**WHAT THIS TASK INVOLVES:** Range to output from the entries below: the line containing "The calculation heavily" through the line containing "Lys18Val and Lys21Leu, overlaid". Set it down exactly, ends included, nothing else.

[Dataset records]
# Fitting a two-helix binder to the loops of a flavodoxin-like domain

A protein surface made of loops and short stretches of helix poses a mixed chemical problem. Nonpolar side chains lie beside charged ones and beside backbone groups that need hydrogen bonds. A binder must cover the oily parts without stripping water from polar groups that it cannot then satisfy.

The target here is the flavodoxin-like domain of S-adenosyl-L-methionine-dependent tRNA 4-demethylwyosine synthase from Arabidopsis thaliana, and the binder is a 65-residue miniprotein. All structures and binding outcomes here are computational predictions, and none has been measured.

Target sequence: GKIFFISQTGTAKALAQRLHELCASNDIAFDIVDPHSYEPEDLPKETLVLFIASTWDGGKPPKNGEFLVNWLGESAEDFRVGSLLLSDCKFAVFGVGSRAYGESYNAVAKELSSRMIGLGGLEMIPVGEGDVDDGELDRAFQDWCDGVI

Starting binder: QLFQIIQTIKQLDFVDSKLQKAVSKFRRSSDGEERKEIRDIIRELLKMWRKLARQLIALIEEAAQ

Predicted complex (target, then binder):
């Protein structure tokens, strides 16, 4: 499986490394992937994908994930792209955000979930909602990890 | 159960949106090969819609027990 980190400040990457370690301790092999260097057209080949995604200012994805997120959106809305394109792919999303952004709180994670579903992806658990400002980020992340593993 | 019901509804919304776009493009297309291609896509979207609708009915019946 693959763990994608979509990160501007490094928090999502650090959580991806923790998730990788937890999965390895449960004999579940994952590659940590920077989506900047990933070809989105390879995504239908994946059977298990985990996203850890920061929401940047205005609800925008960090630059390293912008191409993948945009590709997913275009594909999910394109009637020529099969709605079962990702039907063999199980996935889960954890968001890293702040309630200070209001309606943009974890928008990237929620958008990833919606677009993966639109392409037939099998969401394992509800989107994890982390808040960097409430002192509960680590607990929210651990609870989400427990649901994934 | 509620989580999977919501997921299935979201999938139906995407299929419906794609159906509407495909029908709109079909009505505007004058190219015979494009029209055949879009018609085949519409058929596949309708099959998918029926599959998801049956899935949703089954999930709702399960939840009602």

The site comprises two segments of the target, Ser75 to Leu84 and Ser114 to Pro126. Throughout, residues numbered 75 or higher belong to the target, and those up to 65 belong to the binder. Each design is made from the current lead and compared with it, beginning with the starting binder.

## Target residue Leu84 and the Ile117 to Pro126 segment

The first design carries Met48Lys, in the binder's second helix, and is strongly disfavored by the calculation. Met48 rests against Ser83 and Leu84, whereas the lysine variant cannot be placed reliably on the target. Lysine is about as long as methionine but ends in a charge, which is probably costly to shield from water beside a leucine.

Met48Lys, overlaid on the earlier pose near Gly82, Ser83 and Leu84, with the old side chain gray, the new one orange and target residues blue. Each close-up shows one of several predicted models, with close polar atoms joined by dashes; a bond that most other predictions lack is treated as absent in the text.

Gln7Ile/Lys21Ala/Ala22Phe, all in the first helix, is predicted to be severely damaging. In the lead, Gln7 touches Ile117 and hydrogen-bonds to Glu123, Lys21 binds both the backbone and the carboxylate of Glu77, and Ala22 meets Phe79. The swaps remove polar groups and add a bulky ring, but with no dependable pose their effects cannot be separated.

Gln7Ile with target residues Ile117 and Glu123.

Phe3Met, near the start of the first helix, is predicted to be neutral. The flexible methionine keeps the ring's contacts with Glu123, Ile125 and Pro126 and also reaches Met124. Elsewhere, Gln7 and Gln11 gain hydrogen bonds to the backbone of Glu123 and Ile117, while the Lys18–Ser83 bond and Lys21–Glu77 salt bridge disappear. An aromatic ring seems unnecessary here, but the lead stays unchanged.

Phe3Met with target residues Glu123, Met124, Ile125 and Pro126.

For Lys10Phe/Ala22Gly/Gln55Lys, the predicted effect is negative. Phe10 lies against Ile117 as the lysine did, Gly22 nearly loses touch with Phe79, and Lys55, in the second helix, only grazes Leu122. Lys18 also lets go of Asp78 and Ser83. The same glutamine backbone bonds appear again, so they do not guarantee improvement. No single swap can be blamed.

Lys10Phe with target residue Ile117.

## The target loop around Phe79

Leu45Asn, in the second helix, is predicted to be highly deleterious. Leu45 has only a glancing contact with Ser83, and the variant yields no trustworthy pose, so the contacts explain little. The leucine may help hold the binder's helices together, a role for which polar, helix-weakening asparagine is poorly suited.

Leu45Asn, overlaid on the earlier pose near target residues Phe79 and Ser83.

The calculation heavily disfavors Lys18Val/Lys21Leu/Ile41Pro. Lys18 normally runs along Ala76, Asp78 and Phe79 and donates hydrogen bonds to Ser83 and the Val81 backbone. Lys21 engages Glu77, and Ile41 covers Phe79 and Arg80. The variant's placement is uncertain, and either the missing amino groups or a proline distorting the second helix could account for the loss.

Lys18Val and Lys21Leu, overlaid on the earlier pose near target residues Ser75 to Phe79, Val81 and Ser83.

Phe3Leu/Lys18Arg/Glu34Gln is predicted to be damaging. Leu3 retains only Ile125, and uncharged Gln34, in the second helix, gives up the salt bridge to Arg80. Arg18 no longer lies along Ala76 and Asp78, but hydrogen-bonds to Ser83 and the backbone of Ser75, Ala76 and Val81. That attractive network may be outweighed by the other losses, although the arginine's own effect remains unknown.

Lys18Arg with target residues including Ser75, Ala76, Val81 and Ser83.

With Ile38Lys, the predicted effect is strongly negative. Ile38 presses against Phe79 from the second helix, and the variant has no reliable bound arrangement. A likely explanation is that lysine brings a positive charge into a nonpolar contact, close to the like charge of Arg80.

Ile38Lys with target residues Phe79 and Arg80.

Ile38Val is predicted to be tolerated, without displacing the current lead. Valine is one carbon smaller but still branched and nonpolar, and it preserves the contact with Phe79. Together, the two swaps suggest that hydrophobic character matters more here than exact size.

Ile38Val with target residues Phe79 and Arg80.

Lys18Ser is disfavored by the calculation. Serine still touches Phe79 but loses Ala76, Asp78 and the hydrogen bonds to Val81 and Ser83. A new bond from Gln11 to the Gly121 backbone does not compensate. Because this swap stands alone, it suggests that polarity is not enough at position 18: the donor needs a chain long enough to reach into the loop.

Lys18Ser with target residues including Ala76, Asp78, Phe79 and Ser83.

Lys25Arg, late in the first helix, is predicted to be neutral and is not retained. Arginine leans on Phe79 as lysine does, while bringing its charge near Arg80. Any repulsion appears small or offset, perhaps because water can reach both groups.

**ANSWER FOR THIS EXERCISE:**
The calculation heavily disfavors Lys18Val/Lys21Leu/Ile41Pro. Lys18 normally runs along Ala76, Asp78 and Phe79 and donates hydrogen bonds to Ser83 and the Val81 backbone. Lys21 engages Glu77, and Ile41 covers Phe79 and Arg80. The variant's placement is uncertain, and either the missing amino groups or a proline distorting the second helix could account for the loss.

Lys18Val and Lys21Leu, overlaid on the earlier pose near target residues Ser75 to Phe79, Val81 and Ser83.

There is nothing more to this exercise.